Rhinolekos capetinga is a species of freshwater ray-finned fish belonging to the family Loricariidae, the suckermouth armoured catfishes, and the subfamily Hypoptopomatinae, the cascudinhos. This catfish is endemic to Brazil.

==Taxonomy==
Rhinolekos capetinga was first formally described in 2014 by the Brazilian ichthyologists Fábio Fernandes Roxo, Luz E. Orrego Ochoa, Gabriel de Souza da Costa e Silva and Claudio de Oliveira with its type locality given as the da Branca stream in Água Fria de Goiás in the drainage of the Tocantizinho River, part of the Tocantins River basin at 14°53'47.2"S, 47°34'58.4"W in the Brazilian state of Goiás. Eschmeyer's Catalog of Fishes classified the genus Pseudotocinclus in the subfamily Hypoptopomatinae, the cascudinhos, within the suckermouth armored catfish family Loricariidae.

==Etymology==
Rhinolekos capetinga is the classified in the genus Rhinolekos, this name combines rhinos, which is the genitive of rhis, meaning "beak" or "snout", with lekos, a "dish", "pot" or "pan", an allusion to the large plate located between second infraorbital plate and nostrils, projected forward and surrounding the nares. The specific name, capetinga, is a Tupí-Guarani word which means "white or clear water", this was an old name which had fallen into disuse for the municipality of São João d'Aliança. a location where a paratype was collected.

==Description==
Rhinolekos capetinga has its dorsal fin supported by 8 or 9 soft rays while its anal fin contains 6 soft rays. This species has an elongated body and reaches a standard length of 3.9 cm. It can be told apart from the other Rhinolekos species by the combination of the following characteristics: having 31 vertebrae, the front part of the compound supraneural-first dorsal-fin proximal radial touches the neural spine of the 9th vertebra, this species has no transverse dark bands on the fin rays of the pectoral, pelvic and anal fins, the row of plates on the back contains between 24 and 28 plates; there are no odontodes on the lower part of the tip of the snout; there are no accessory teeth; the prenasal is longer, the head smaller and the snout is longer.
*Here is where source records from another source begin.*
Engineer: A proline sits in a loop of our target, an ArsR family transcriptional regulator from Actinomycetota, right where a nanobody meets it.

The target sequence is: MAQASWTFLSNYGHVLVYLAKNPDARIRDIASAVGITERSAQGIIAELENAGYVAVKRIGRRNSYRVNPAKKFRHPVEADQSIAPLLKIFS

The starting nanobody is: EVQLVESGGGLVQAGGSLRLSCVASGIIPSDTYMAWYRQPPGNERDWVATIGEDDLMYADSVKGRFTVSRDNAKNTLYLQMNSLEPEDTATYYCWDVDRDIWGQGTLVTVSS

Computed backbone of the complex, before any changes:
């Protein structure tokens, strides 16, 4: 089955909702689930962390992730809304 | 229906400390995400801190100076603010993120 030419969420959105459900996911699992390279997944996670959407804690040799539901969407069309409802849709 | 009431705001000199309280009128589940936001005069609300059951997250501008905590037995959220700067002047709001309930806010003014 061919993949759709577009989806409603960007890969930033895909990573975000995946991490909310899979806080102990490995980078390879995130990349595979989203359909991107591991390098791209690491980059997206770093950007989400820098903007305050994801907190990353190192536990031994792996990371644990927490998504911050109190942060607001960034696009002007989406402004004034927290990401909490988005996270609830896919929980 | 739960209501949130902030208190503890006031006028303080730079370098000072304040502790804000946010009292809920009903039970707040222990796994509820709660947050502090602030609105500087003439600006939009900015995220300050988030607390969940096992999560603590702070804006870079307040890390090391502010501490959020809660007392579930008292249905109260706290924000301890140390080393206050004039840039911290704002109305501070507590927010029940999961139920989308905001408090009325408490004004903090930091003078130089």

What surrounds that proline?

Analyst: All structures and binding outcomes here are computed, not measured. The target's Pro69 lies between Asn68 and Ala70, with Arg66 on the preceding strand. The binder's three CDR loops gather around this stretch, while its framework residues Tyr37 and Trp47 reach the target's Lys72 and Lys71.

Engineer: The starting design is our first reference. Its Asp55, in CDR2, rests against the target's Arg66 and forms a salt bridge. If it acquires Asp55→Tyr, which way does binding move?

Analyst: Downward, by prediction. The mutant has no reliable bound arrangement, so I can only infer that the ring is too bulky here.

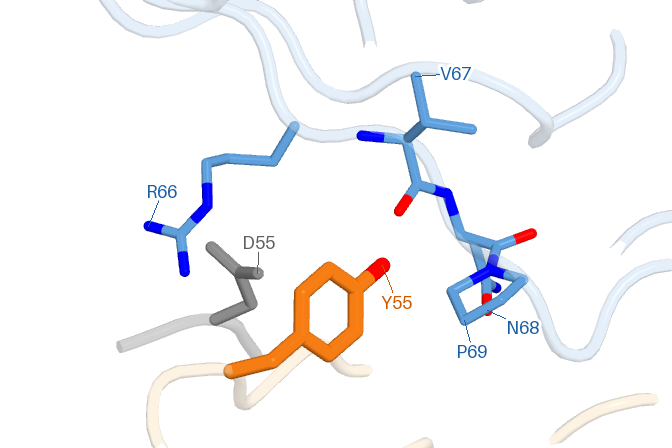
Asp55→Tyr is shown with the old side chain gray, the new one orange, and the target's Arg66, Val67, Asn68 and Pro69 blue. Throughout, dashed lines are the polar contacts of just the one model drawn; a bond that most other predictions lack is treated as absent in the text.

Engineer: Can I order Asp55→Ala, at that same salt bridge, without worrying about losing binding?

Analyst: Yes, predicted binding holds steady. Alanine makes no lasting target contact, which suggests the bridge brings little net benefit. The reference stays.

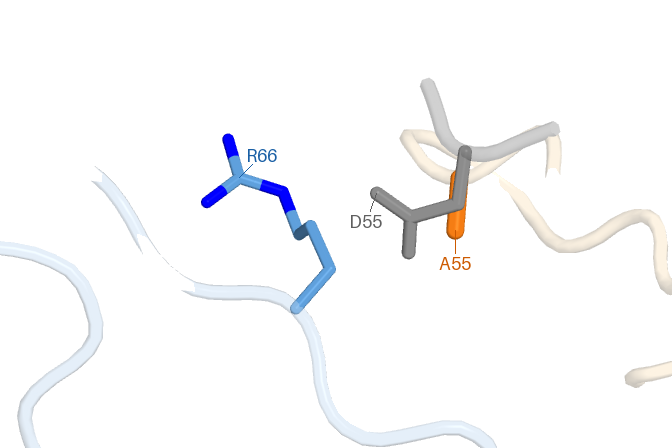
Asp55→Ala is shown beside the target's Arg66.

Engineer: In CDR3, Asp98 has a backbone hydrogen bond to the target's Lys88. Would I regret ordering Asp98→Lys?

==Distribution and habitat==
Rhinolekos capetinga is endemicto Brazil where its kniwn distribution is restricted to two localities, both tributaries of the Tocantizinho River, part of the Tocantins River system, in the state of Goiás. The localities this species has been recorded in had clear, shallow water and medium to fast current, with these catfishes being found in and around submerged and riparian vegetation.

==Conservation status==
Rhinolekos capetinga has onlt been recorded from two streams, both tributaries of the Tocantizinho River in the Tocantins River basin, Goiás State, Brazil. A continuing deteriation in habitat quality may be inferred based on the threats that include agricultural intensification, cattle ranching, mineral extraction and siltation which are widespread factors in this region. The International Union for Conservation of Nature has classified this species as Near Threatened.